The module will also offer vocational skills in analytical thinking, editing and rewriting, communication, presentation and digital media, critical writing and cross-cultural skills in analysing, reflecting and presenting on culture and storytelling.
Learning Outcomes
Module Content
This module explores the ways narratives take shape and the choices writers make to ensure that the style, structure and genre in which they write best suits the story they want to tell. It utilises common themes, tropes and mythologies in writing – such as the hero's journey, the descent and return, the coming of age, the love story, to name a few, to examine how these tropes have been addressed by poets, novelists, short fiction writers and playwrights and how the themes have changed or metamorphosed into something quite different from the original story by an adept use of new writing approaches.
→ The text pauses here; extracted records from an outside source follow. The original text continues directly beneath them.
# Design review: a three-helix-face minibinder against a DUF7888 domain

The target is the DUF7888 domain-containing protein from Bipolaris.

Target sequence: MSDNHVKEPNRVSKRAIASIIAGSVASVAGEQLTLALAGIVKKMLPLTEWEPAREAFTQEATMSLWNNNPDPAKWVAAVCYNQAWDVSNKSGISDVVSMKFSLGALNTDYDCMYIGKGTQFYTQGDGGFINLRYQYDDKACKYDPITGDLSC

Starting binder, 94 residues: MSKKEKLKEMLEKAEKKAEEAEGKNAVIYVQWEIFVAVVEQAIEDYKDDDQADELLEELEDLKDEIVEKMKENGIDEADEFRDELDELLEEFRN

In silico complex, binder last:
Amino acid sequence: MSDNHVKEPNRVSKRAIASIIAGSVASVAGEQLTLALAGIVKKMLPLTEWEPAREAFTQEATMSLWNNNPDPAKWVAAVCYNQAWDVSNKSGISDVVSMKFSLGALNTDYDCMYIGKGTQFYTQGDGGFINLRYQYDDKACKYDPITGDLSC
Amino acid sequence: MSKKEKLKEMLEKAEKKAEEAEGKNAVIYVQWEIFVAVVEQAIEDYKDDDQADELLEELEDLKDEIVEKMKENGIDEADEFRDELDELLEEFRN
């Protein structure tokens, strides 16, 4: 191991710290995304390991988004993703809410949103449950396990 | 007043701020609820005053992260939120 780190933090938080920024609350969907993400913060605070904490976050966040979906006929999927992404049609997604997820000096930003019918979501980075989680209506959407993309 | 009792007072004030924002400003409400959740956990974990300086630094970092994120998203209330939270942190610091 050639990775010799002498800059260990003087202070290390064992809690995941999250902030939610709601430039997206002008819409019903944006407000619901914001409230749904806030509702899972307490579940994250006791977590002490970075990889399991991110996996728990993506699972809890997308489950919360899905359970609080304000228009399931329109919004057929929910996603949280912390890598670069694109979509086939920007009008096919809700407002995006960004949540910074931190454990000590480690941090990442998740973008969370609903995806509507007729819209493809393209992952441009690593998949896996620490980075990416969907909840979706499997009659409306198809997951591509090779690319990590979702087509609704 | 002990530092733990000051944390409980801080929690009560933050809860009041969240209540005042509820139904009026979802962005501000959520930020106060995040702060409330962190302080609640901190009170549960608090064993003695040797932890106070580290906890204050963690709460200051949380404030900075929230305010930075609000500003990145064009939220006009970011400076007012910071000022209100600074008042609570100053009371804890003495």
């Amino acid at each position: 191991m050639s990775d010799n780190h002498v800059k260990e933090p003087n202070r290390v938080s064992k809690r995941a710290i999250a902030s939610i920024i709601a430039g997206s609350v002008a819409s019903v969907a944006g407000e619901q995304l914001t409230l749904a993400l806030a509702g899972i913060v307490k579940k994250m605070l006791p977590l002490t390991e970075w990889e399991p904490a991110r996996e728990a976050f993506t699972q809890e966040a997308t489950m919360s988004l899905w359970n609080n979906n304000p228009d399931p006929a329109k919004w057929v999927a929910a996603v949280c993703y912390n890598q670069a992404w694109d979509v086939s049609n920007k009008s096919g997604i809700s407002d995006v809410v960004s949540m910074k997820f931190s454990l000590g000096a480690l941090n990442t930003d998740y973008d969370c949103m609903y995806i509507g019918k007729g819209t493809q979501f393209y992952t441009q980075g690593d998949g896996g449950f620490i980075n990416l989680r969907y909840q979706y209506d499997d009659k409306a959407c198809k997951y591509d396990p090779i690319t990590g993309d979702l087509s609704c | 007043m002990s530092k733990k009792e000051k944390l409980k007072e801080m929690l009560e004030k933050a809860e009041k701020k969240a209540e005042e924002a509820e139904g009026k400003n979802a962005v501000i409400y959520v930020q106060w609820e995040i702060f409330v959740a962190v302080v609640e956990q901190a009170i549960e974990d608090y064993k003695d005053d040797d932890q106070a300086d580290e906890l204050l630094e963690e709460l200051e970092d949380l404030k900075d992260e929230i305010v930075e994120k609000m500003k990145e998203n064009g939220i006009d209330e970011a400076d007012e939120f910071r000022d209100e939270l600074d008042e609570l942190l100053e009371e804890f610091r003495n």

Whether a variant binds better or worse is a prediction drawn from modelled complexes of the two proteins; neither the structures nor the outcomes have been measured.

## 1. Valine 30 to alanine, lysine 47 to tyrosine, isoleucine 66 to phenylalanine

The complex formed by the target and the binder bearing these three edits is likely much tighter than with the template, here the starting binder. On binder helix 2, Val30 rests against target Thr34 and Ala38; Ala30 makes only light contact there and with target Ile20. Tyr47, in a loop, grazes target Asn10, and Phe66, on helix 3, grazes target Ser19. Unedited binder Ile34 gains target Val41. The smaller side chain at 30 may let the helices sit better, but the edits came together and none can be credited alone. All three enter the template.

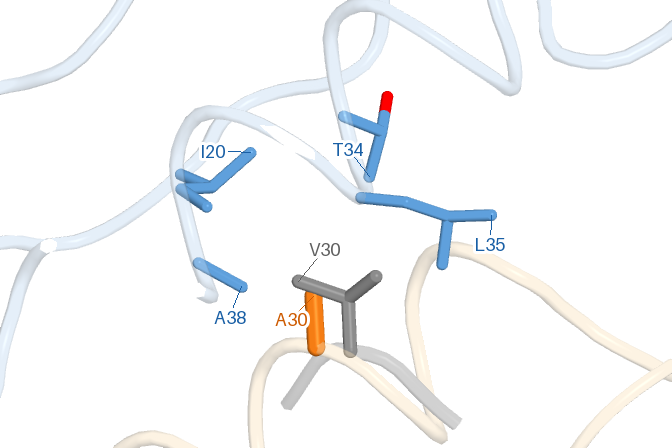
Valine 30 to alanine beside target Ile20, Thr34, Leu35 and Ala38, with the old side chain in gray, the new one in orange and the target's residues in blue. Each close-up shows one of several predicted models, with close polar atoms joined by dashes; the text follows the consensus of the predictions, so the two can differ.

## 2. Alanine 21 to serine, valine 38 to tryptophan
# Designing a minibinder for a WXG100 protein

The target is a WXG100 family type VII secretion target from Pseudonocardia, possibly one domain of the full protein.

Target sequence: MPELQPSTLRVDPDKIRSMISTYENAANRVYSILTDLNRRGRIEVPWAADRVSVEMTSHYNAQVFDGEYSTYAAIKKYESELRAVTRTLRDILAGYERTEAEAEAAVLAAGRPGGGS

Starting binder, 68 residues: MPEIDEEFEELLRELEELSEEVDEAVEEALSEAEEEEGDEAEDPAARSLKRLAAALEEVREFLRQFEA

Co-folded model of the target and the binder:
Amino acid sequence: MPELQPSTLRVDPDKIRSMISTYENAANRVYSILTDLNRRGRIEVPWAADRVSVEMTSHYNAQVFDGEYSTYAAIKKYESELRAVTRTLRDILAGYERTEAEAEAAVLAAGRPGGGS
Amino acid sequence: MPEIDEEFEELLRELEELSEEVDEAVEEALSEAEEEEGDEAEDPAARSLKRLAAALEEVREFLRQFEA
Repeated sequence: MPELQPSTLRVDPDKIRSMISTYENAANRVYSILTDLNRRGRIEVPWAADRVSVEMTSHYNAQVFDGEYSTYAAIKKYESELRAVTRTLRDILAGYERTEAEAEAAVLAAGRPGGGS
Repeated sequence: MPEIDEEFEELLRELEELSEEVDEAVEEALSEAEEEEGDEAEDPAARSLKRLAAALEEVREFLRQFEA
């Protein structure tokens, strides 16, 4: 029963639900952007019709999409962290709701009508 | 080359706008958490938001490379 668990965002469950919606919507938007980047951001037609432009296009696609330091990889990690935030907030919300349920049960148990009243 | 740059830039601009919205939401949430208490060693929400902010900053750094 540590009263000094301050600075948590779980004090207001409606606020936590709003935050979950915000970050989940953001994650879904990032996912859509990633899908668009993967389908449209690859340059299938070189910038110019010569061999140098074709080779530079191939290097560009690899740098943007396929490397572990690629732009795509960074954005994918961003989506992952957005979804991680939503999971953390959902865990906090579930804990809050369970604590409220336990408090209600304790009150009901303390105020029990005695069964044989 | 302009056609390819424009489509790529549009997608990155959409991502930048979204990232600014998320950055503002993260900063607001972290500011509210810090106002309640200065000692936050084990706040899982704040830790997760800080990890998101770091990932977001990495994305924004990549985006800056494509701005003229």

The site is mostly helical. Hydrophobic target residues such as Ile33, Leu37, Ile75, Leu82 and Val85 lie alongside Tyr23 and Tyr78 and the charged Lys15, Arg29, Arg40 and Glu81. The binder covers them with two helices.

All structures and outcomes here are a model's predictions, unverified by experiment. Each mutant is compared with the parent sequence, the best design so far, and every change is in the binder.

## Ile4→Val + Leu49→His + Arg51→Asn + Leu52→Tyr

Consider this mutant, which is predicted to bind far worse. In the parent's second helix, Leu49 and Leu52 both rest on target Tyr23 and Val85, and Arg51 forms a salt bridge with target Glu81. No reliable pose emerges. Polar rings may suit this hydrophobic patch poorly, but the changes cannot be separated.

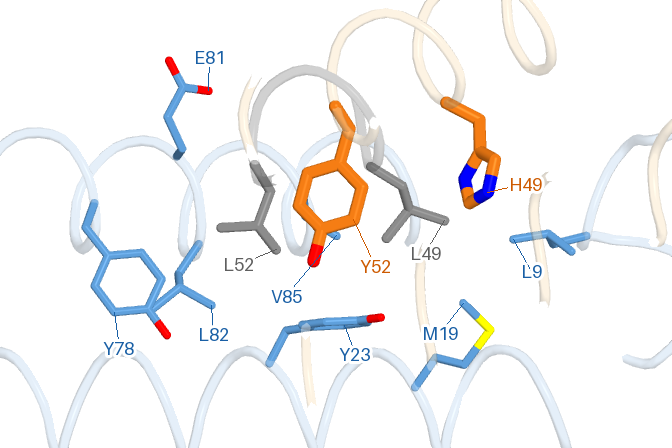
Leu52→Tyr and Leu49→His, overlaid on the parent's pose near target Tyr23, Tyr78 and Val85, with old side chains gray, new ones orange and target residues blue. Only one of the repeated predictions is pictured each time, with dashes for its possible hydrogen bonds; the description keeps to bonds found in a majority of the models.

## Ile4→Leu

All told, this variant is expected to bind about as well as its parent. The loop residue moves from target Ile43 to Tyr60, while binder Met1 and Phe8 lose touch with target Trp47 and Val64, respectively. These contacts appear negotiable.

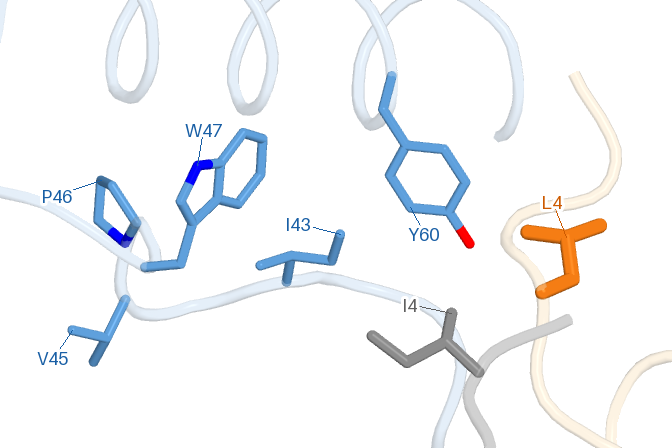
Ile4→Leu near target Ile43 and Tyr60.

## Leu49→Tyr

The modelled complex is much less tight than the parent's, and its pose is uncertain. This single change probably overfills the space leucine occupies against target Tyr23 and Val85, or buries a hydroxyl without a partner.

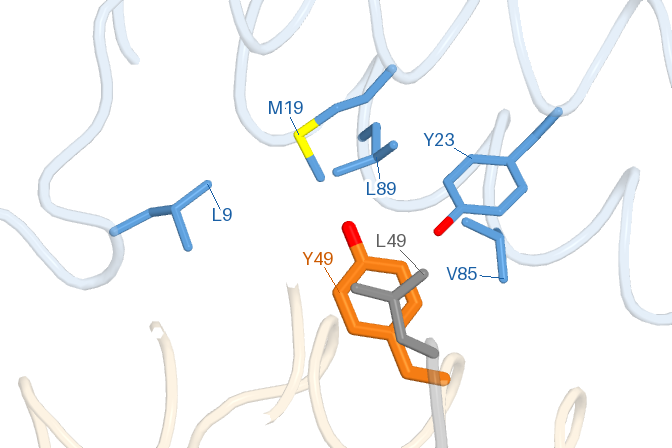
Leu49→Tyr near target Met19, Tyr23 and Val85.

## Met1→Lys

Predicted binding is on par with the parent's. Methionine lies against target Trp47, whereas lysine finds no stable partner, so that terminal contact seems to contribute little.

The module will allow students to critically and creatively explore their own writing ideas in the context of other writers and their influences. It will assist them to pose important questions to their own creative ideas and approaches – particularly questions about the best ways in which to craft a story be it through poetry, short fiction, a crime novel or a young adult work. In doing this students engage with ideas that have shaped human storytelling from our earliest times, reflecting on their reiteration in contemporary narratives.
By engaging with a range of genres, styles and structures you will enhance your understanding of your own and other authors writing.
Weeks 1 - 3 Mythology, Style and Structure - how do ideas take shape and how do writers determine the best style and structure for their stories?
Weeks 4- 6 Style and Structure - written and spoken voice and point of view Weeks 7 - 9 Genre
Weeks 10 – 12 Workshopping - Intense workshopping of student work in genre/stylistically defined groups.